#### Exercise materials:
---

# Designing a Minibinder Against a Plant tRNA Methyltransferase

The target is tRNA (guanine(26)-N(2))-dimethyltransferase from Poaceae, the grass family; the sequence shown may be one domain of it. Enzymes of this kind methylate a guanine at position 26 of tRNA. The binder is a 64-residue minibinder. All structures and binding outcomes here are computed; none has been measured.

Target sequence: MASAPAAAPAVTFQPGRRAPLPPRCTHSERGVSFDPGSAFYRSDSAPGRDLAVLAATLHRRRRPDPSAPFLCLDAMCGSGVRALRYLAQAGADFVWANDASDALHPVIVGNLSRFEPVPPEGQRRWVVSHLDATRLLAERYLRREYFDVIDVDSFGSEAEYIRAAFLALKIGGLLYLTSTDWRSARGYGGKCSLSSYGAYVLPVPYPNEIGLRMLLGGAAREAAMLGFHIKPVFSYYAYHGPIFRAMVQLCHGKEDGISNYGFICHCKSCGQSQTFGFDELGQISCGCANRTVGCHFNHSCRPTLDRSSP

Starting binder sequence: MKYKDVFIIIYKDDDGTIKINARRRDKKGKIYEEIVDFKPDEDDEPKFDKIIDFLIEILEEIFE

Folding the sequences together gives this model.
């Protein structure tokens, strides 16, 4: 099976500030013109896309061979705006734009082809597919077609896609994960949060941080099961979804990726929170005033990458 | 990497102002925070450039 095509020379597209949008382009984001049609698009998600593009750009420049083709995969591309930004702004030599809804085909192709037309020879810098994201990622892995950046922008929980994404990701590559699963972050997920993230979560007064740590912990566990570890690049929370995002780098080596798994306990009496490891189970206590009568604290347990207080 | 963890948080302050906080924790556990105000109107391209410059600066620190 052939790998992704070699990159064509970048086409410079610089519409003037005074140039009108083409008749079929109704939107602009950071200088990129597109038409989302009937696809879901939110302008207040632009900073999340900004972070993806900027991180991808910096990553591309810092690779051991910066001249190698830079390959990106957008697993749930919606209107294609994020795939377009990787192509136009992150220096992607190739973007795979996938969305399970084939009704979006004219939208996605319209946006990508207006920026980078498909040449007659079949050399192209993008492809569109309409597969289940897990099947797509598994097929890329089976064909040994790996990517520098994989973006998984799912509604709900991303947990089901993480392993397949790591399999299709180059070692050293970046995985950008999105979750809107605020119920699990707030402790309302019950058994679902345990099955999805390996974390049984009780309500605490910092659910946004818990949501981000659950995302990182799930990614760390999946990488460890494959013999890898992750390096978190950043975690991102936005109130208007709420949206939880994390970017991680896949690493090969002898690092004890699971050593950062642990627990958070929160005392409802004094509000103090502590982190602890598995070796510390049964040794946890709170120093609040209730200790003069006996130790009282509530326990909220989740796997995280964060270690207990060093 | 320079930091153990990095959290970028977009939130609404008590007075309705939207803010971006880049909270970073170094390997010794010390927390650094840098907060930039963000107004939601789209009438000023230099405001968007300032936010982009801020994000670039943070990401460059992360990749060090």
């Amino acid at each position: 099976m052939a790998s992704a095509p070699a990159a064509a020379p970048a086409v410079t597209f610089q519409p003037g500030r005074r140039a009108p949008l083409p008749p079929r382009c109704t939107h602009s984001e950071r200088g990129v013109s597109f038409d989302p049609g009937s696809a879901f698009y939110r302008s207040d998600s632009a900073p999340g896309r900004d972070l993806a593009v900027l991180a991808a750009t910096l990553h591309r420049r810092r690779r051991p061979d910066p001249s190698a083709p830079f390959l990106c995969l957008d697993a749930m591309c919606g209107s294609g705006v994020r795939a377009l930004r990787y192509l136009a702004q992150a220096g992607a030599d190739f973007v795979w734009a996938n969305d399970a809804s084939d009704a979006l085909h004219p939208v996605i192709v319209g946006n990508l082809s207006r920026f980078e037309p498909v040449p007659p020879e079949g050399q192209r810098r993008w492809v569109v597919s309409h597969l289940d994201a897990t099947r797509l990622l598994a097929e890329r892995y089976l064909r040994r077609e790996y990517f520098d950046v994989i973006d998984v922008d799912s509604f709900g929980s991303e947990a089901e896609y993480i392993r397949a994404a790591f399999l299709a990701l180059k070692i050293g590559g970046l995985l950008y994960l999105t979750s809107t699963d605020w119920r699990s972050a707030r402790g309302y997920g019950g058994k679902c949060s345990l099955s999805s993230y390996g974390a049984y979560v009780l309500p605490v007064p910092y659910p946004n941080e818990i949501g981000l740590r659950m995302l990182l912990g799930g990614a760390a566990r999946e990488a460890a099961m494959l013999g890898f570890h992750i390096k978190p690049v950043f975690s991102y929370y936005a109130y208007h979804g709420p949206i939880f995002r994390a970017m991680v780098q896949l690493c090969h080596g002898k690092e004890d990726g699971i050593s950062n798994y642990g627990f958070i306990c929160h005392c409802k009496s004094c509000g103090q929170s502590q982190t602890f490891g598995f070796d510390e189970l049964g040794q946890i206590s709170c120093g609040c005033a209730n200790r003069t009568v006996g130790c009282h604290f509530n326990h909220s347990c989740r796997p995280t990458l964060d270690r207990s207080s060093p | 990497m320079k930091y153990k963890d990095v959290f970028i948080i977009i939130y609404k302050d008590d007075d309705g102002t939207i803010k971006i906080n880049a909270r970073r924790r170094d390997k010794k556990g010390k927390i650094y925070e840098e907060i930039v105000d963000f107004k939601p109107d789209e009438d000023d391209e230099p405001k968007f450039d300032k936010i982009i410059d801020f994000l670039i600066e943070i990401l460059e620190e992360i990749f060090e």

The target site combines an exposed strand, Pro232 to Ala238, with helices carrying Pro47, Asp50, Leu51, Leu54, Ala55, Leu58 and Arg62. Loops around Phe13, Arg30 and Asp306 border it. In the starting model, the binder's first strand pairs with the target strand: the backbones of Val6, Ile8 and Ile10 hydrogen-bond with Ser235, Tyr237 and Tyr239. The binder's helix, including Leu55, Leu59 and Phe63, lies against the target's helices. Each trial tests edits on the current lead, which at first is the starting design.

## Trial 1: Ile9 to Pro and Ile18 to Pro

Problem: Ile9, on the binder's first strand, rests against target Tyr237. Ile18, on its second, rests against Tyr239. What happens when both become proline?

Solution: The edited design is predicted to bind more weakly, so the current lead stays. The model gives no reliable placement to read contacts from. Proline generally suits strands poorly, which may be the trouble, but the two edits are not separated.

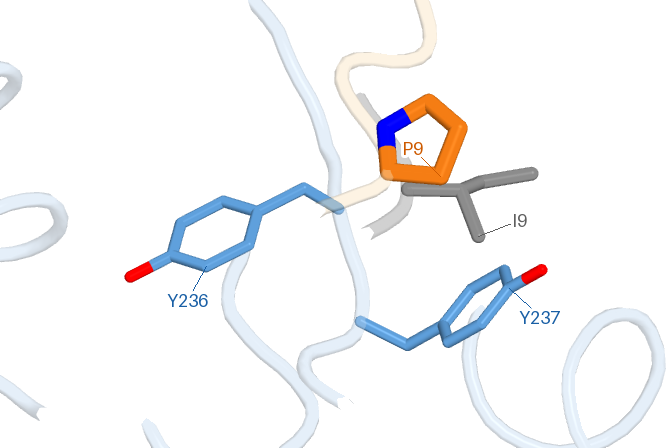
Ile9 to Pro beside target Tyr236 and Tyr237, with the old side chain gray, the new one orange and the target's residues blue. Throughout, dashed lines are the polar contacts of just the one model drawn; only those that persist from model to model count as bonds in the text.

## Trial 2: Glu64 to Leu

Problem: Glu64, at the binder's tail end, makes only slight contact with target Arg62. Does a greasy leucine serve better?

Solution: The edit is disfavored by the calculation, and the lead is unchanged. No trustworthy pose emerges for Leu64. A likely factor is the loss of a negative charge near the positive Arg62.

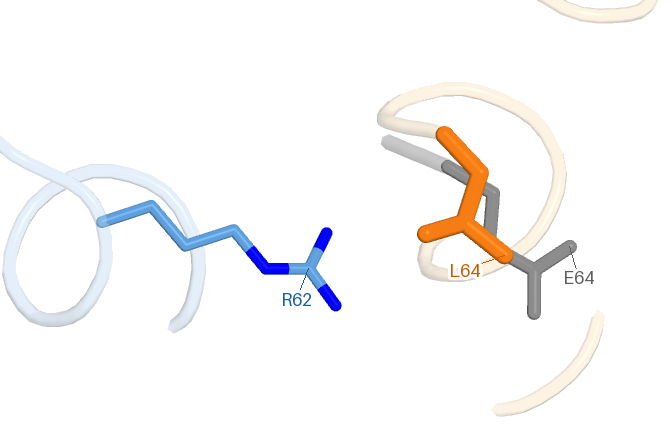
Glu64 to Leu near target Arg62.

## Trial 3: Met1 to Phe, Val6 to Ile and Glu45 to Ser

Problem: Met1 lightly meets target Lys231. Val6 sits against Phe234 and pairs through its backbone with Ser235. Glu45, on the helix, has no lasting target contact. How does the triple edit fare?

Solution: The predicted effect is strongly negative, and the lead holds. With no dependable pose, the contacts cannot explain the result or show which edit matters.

---

#### Task item:
Find and copy each line above holding "contacts".

#### Task answer:
Solution: The edited design is predicted to bind more weakly, so the current lead stays. The model gives no reliable placement to read contacts from. Proline generally suits strands poorly, which may be the trouble, but the two edits are not separated.
Ile9 to Pro beside target Tyr236 and Tyr237, with the old side chain gray, the new one orange and the target's residues blue. Throughout, dashed lines are the polar contacts of just the one model drawn; only those that persist from model to model count as bonds in the text.
Solution: The predicted effect is strongly negative, and the lead holds. With no dependable pose, the contacts cannot explain the result or show which edit matters.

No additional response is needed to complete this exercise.